20 YEARS AGO TODAY: GMTV launches a new set. Installing a huge window behind them just as the summer ends is brave; just as an American spinoff sitcom can get an easy cheer out of a star from the original, so Paul Whitehouse visits Swiss Toni's as an inventor with the broadest of northern accents. Things however go downhill when a crazed Mark Heap appears.
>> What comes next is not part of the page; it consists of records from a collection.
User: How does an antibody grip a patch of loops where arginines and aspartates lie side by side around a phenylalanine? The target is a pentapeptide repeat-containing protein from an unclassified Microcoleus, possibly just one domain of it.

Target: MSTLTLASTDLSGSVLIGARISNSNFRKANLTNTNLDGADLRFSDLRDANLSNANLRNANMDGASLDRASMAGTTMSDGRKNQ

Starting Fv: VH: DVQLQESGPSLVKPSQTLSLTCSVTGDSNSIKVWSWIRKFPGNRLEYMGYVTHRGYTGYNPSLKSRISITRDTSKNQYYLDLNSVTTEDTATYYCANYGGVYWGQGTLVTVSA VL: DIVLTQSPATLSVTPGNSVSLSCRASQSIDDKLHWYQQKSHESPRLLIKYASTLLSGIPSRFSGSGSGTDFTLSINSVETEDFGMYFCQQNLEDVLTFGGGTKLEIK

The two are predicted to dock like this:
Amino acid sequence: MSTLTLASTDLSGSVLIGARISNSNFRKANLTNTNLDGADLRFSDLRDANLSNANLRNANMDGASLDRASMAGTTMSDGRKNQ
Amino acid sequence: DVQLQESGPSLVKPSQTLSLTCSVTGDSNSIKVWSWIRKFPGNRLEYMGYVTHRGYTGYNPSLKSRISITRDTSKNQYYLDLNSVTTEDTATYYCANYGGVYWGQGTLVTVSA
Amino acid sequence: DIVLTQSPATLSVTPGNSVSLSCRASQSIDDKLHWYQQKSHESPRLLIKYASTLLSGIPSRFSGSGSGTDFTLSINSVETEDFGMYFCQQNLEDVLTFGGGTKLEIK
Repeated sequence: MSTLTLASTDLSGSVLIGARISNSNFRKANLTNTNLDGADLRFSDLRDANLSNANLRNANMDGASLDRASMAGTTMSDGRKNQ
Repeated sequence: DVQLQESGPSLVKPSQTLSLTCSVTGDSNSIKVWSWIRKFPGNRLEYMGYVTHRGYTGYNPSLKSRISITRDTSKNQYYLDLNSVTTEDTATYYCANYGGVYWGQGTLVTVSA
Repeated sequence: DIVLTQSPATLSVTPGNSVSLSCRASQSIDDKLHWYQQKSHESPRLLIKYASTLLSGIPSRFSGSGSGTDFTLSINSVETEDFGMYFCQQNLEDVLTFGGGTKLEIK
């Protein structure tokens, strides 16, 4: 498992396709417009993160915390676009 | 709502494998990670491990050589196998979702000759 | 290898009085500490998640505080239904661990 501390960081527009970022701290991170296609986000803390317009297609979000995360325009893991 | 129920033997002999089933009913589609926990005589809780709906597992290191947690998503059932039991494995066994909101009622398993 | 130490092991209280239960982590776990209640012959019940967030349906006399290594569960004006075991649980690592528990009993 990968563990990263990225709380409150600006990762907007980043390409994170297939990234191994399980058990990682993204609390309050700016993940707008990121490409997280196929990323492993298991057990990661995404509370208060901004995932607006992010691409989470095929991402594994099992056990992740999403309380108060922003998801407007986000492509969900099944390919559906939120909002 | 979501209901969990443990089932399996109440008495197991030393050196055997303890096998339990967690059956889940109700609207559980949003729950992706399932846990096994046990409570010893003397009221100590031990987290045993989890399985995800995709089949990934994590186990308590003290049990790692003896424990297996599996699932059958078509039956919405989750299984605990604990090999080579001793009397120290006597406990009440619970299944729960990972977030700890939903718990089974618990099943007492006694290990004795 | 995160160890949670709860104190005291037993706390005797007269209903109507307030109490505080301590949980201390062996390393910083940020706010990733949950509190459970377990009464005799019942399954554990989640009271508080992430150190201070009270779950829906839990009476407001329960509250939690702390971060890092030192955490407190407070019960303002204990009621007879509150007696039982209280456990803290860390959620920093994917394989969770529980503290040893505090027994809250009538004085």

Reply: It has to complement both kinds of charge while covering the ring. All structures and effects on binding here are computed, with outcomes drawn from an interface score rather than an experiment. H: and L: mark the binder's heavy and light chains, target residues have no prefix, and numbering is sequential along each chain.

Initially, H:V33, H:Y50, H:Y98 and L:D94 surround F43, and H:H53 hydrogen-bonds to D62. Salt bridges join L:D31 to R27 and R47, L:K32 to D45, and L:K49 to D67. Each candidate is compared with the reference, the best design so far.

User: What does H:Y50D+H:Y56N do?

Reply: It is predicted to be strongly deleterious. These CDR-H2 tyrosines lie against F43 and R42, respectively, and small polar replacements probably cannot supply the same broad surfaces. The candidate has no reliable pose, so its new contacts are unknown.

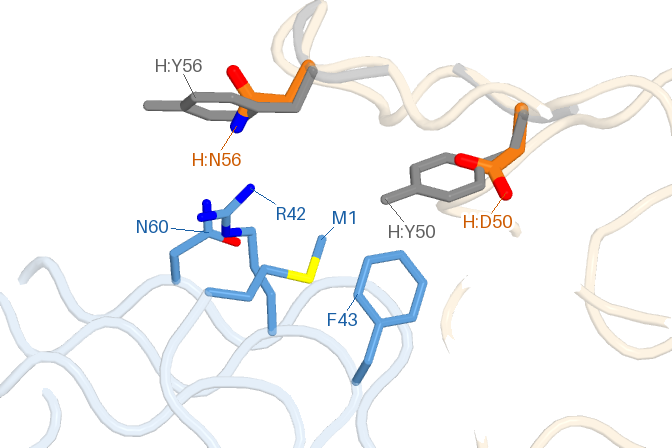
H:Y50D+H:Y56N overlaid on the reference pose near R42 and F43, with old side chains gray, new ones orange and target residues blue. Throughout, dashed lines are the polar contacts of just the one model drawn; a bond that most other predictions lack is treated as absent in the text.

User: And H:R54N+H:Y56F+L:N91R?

ALSO... you wouldn't think we could still be finding bits of telly flotsam from around Princess Diana's death - today in 1997, in case you're eight years old - but it's quite the development to have confirmed that CNN chose to simulcast GMTV's coverage. A few hours later Straight Up, LWT's modernist current affairs magazine show, suddenly finds it has a very serious breaking story to deal with and does so by sending Nick Knowles, with his very Nineties floppy hair, to Buckingham Palace. This is only the first five of its fifty minutes so we can't confirm Kate Thornton's claim that they played out with Candle In The Wind and that might have given Elton the idea.
September 1st
40 YEARS AGO TODAY: not every day that members of Queen show up on Saturday morning TV, but such is the pull of Tommy Boyd and the new Saturday morning show Saturday Starship. Actually, it's not the Brian May connection that swung it, is it?; the first Saturday of September means the autumn season has begun and the big LE can return to Saturday nights, or in some cases arrive there. Yes, in bingo lingo it's clickety-clicks, the first time to take your pick of the six as Bob's Full House begins with a full selection of Monkhouse intro gags; 3-2-1 returns with a Victorian music hall theme, which obviously means Chris Emmett as the My Mum's Leonard Sachs, Sheila Steafal as Miss Popsy Wopsy left on a radiator overnight and your own, your very own Ken Dodd.
30 YEARS AGO TODAY: The Big Breakfast is visited apparently surprisingly by Barbara Windsor. This is Gaby's cue to mention that for the previous few days the show had been campaigning to get her into the Queen Vic, which apparently had come out of a Question Of The Day seeking suggestions for how EastEnders could be made better. What makes that suspicious in hindsight is that her casting as Peggy Mitchell was announced the very next day, but nobody is letting on even when Grant is mentioned. We're told Windsor revealed years later that the show had got wind of the signing and tried to earn some publicity for itself, which her and the BBC press office rolled with as it was beneficial to all, but as she couldn't make anything public yet she had to sit there uncomfortably.
20 YEARS AGO TODAY: Patrick Harbinson went on to write episodes of ER, 24 and Homeland but his creation for ITV Steel River Blues was doomed to fail after one series once it became known that the Middlesbrough-based firefighting team at its centre would be known as Blue Watch, just like the one in London's Burning.